Below are the entries; state how many of their lines contain the string "modelled", and nothing more.

## THE INPUT:
━━━━━━━━━━━━━━━━━━━━━━━━━━━━━━

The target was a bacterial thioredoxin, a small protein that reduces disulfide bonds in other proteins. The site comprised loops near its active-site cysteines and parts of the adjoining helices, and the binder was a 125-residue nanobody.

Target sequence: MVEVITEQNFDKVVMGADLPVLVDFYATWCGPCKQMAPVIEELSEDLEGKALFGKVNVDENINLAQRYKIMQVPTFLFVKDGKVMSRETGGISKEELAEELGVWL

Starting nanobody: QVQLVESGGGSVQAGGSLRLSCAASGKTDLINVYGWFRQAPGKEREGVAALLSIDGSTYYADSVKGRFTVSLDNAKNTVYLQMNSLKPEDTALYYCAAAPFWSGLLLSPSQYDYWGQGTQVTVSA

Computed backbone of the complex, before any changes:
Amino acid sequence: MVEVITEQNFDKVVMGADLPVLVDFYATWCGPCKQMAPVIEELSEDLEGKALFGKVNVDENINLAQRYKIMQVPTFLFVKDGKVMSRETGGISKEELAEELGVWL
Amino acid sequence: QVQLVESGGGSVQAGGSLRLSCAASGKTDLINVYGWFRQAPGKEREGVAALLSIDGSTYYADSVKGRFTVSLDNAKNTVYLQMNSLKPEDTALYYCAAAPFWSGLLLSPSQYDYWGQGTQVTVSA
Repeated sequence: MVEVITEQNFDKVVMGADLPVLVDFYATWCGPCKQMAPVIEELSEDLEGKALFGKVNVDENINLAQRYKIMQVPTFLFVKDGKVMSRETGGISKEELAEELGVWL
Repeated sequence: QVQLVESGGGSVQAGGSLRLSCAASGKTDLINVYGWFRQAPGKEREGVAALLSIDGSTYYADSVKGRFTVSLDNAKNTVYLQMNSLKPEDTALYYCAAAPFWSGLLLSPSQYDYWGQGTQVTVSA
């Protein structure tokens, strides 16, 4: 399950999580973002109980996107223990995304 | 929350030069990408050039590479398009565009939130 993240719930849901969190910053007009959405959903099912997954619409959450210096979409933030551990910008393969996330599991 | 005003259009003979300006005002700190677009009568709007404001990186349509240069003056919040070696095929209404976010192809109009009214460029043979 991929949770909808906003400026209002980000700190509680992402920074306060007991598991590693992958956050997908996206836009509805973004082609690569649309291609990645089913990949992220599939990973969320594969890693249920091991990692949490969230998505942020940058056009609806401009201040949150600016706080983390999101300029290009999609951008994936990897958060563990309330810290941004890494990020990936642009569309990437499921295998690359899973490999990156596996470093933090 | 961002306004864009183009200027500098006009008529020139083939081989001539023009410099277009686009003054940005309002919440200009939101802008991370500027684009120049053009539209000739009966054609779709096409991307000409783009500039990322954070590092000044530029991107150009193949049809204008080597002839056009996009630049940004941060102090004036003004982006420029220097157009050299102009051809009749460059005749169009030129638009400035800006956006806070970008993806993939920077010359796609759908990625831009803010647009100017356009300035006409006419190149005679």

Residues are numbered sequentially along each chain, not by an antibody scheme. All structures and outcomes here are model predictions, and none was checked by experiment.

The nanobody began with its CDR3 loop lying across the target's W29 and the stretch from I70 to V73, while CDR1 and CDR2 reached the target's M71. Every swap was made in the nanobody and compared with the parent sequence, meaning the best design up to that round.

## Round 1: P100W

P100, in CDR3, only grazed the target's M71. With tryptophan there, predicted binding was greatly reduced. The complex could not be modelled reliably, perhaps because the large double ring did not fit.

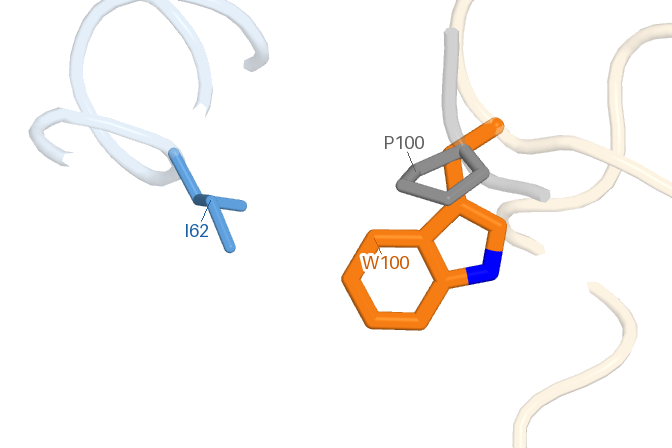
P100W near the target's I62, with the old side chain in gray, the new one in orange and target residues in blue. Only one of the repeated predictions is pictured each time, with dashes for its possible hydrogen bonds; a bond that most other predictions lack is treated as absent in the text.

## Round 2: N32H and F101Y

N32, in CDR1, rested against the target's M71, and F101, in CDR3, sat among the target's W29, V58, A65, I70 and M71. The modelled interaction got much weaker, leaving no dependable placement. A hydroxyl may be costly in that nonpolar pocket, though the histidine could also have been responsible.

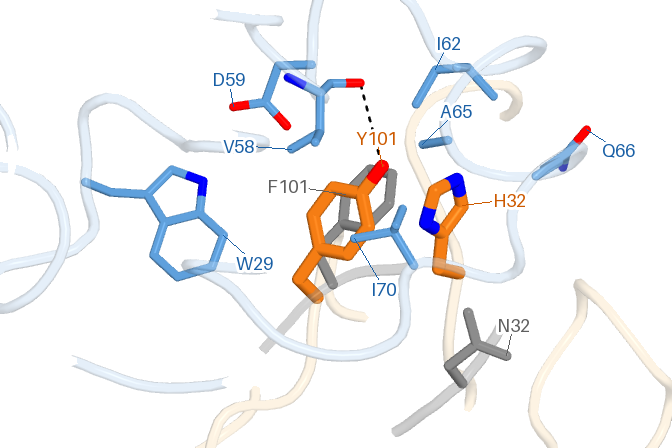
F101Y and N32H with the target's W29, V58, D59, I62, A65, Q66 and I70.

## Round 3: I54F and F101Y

━━━━━━━━━━━━━━━━━━━━━━━━━━━━━━

## EXERCISE ANSWER:
2